WHAT YOU ARE ASKED TO DO
Take the entries below and print, exactly, the stretch from the line containing "Heavy Y52K with" through the line containing "## Trial 5: heavy L33S", both included.

Records excerpted from a collection
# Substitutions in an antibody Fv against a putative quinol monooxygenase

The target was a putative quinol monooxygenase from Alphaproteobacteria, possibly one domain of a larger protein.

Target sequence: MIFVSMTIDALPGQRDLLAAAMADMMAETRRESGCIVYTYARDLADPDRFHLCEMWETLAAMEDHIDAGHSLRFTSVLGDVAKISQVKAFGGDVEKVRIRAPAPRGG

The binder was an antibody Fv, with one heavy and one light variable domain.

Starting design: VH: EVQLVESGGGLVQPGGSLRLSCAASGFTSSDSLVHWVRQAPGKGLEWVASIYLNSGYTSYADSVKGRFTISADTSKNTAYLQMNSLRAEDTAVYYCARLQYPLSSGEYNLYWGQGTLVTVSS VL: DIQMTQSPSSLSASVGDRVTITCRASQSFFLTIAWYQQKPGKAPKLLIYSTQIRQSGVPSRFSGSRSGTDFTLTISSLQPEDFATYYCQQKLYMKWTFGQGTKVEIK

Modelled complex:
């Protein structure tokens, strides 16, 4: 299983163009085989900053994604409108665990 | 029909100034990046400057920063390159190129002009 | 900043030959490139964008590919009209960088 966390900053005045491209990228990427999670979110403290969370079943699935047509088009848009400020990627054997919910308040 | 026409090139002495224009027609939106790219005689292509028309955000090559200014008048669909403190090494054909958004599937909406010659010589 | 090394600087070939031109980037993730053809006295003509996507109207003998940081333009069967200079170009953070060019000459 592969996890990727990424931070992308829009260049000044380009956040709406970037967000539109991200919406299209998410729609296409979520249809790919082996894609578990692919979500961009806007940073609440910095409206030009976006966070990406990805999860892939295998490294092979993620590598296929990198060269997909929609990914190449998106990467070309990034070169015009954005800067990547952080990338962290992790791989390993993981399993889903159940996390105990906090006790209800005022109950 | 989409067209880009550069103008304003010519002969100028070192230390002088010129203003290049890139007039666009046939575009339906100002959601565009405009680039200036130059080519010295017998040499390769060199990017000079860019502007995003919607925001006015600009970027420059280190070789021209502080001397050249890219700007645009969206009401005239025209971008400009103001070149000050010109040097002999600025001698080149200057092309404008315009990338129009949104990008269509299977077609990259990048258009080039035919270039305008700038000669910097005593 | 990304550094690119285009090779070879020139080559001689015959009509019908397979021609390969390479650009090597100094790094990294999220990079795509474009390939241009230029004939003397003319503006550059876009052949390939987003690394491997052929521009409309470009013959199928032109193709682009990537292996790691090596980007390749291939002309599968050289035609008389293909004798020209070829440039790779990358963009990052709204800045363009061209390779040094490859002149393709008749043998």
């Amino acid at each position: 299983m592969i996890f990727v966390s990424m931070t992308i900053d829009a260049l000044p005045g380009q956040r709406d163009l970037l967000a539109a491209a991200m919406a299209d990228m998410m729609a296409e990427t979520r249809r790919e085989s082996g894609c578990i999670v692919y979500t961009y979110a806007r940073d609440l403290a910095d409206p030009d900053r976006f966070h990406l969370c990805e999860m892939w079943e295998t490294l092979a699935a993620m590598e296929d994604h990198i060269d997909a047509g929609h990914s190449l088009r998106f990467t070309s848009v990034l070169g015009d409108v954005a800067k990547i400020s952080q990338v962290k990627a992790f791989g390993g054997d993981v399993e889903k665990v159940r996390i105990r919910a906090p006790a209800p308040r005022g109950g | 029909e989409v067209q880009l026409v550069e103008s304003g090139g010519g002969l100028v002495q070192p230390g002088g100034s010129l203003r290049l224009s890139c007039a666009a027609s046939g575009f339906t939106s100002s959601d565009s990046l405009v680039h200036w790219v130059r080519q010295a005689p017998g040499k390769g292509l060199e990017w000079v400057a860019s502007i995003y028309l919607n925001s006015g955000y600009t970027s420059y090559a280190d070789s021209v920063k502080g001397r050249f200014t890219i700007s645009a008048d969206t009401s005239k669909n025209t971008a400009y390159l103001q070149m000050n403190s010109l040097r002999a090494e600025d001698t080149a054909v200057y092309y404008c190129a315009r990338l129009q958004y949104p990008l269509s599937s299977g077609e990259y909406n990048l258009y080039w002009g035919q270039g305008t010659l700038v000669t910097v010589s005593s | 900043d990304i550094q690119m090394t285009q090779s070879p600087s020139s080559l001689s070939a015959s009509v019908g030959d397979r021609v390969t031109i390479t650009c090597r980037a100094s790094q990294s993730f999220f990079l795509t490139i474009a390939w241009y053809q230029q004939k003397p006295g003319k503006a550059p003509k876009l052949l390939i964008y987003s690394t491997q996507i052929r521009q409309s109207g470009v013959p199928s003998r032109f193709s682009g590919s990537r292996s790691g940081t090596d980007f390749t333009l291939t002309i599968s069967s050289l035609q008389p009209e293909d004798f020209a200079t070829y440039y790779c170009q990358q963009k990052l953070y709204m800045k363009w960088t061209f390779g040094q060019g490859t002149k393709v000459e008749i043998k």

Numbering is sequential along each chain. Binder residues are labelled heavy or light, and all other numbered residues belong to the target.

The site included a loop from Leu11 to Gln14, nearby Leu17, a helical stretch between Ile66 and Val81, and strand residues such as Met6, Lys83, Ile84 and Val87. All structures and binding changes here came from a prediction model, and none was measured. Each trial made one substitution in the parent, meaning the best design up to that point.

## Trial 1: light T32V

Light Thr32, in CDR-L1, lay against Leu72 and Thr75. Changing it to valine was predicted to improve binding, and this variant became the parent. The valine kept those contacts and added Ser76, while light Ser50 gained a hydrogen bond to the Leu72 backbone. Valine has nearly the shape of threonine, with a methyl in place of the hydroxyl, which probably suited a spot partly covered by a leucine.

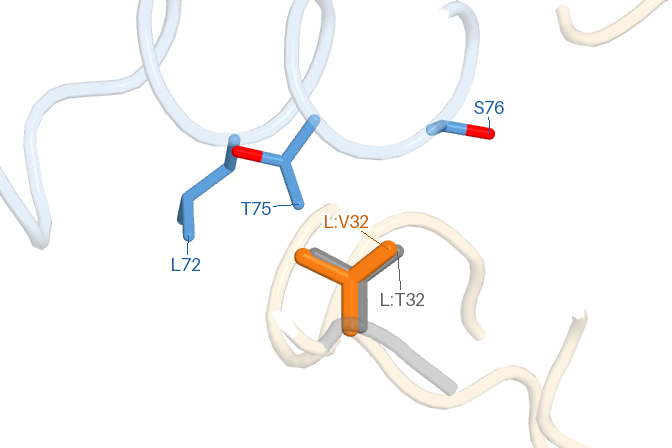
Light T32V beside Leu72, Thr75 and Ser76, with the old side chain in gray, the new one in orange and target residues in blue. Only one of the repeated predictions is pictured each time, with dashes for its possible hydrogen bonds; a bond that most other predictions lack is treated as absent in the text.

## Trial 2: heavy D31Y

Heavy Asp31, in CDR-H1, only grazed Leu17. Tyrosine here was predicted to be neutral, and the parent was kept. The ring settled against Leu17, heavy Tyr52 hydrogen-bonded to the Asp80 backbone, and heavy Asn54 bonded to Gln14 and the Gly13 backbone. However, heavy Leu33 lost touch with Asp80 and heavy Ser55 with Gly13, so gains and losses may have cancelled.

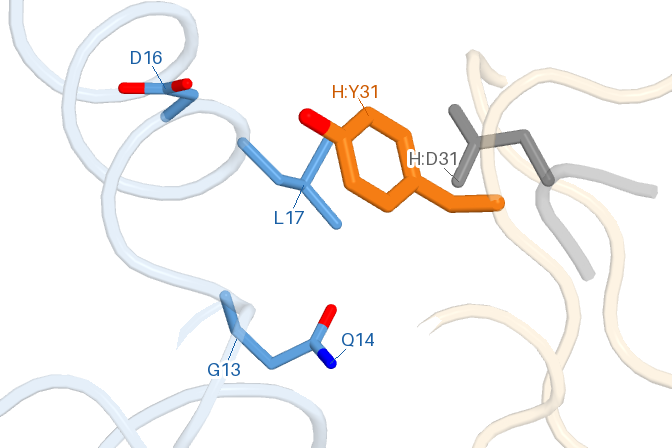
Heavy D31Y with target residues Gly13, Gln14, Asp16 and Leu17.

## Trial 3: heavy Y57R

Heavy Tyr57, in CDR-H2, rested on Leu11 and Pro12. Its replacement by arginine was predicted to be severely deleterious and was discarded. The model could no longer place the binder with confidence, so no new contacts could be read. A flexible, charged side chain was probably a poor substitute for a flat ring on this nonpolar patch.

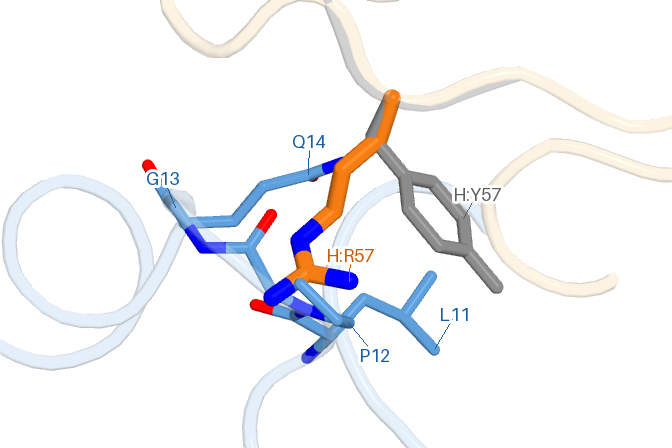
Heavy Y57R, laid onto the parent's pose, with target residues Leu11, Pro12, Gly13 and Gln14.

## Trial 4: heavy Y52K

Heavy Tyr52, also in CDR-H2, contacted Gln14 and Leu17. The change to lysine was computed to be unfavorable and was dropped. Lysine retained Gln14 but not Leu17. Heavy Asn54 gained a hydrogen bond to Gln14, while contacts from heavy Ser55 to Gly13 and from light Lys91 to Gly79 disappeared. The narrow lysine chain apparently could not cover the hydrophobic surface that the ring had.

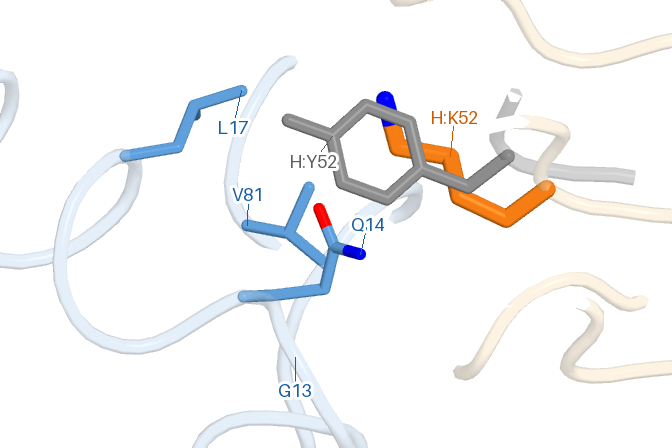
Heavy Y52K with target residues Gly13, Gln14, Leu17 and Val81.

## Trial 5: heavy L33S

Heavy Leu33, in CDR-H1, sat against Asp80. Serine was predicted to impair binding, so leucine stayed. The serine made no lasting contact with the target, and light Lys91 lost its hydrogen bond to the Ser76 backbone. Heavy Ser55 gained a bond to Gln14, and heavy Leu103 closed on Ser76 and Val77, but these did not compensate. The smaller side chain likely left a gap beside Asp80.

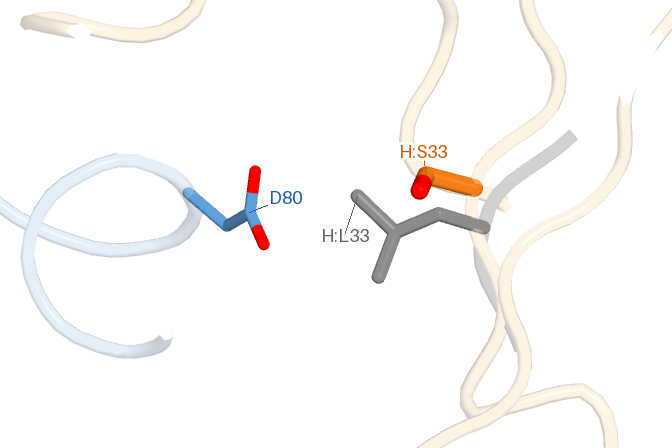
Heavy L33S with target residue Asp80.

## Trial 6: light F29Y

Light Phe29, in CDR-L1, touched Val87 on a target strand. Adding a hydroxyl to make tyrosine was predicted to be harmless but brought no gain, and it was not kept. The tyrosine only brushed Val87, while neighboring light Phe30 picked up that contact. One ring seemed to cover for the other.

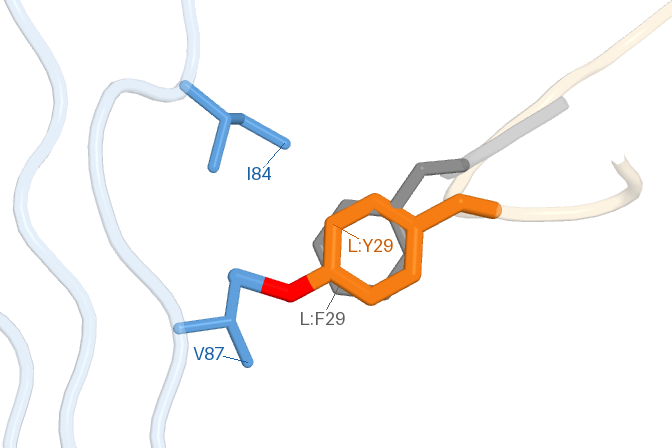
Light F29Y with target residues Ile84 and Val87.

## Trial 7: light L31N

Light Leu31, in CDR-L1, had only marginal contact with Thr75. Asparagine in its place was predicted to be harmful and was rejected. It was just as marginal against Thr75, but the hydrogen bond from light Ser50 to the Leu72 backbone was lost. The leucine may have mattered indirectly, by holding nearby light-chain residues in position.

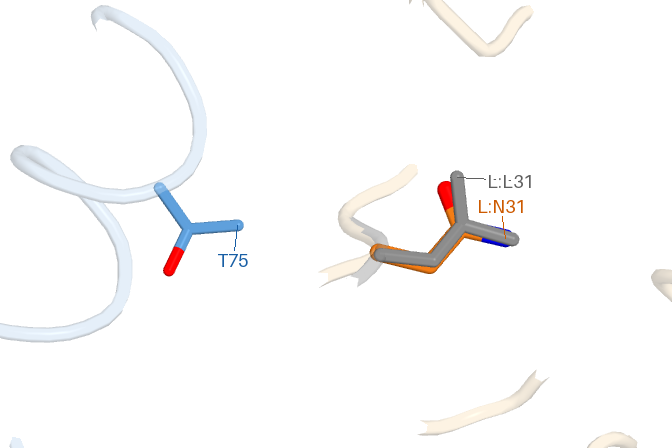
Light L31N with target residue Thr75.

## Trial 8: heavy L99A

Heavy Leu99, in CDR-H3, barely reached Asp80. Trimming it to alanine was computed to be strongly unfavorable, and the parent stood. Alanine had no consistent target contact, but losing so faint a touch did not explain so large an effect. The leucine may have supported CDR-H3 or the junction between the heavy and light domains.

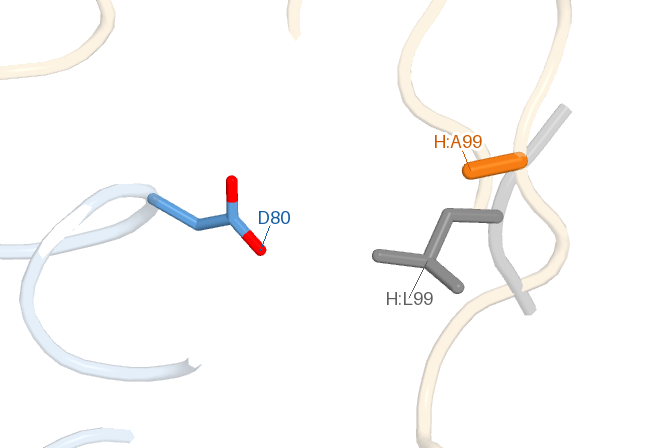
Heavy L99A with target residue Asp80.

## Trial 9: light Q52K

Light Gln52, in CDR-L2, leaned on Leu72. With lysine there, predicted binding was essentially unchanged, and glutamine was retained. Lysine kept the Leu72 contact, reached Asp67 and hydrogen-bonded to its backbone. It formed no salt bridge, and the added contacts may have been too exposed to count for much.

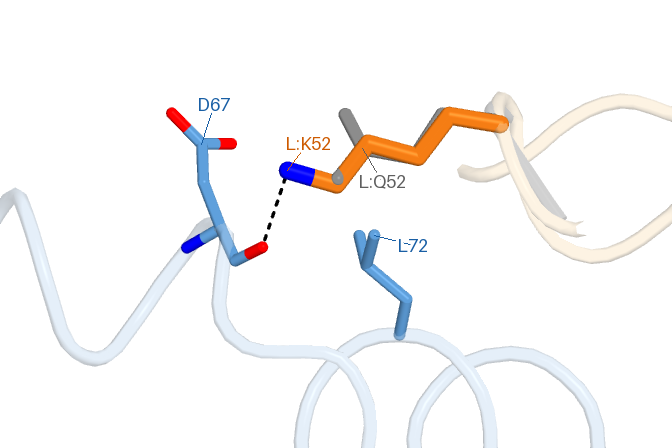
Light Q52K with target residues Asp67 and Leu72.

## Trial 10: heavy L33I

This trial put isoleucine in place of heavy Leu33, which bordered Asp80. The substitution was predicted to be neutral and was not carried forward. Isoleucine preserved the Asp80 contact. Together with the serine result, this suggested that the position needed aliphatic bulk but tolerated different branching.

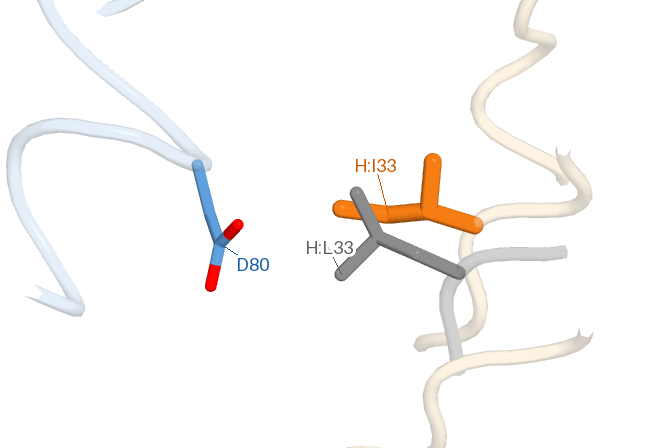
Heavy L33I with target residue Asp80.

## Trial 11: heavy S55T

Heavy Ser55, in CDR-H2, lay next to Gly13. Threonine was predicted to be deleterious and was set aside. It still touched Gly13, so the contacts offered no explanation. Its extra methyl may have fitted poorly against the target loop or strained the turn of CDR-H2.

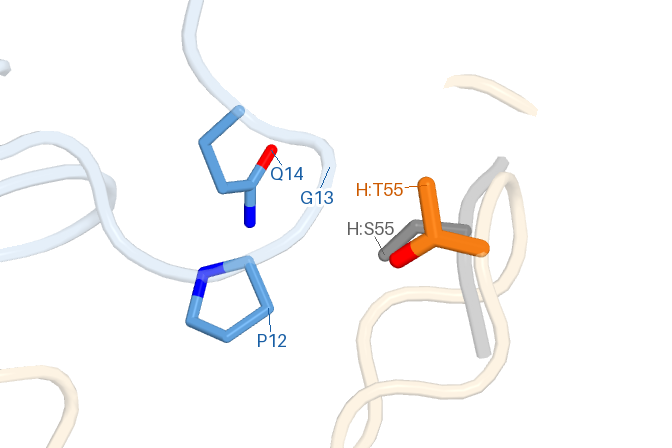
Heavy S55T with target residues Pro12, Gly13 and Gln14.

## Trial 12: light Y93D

ANSWER SECTION
Heavy Y52K with target residues Gly13, Gln14, Leu17 and Val81.

## Trial 5: heavy L33S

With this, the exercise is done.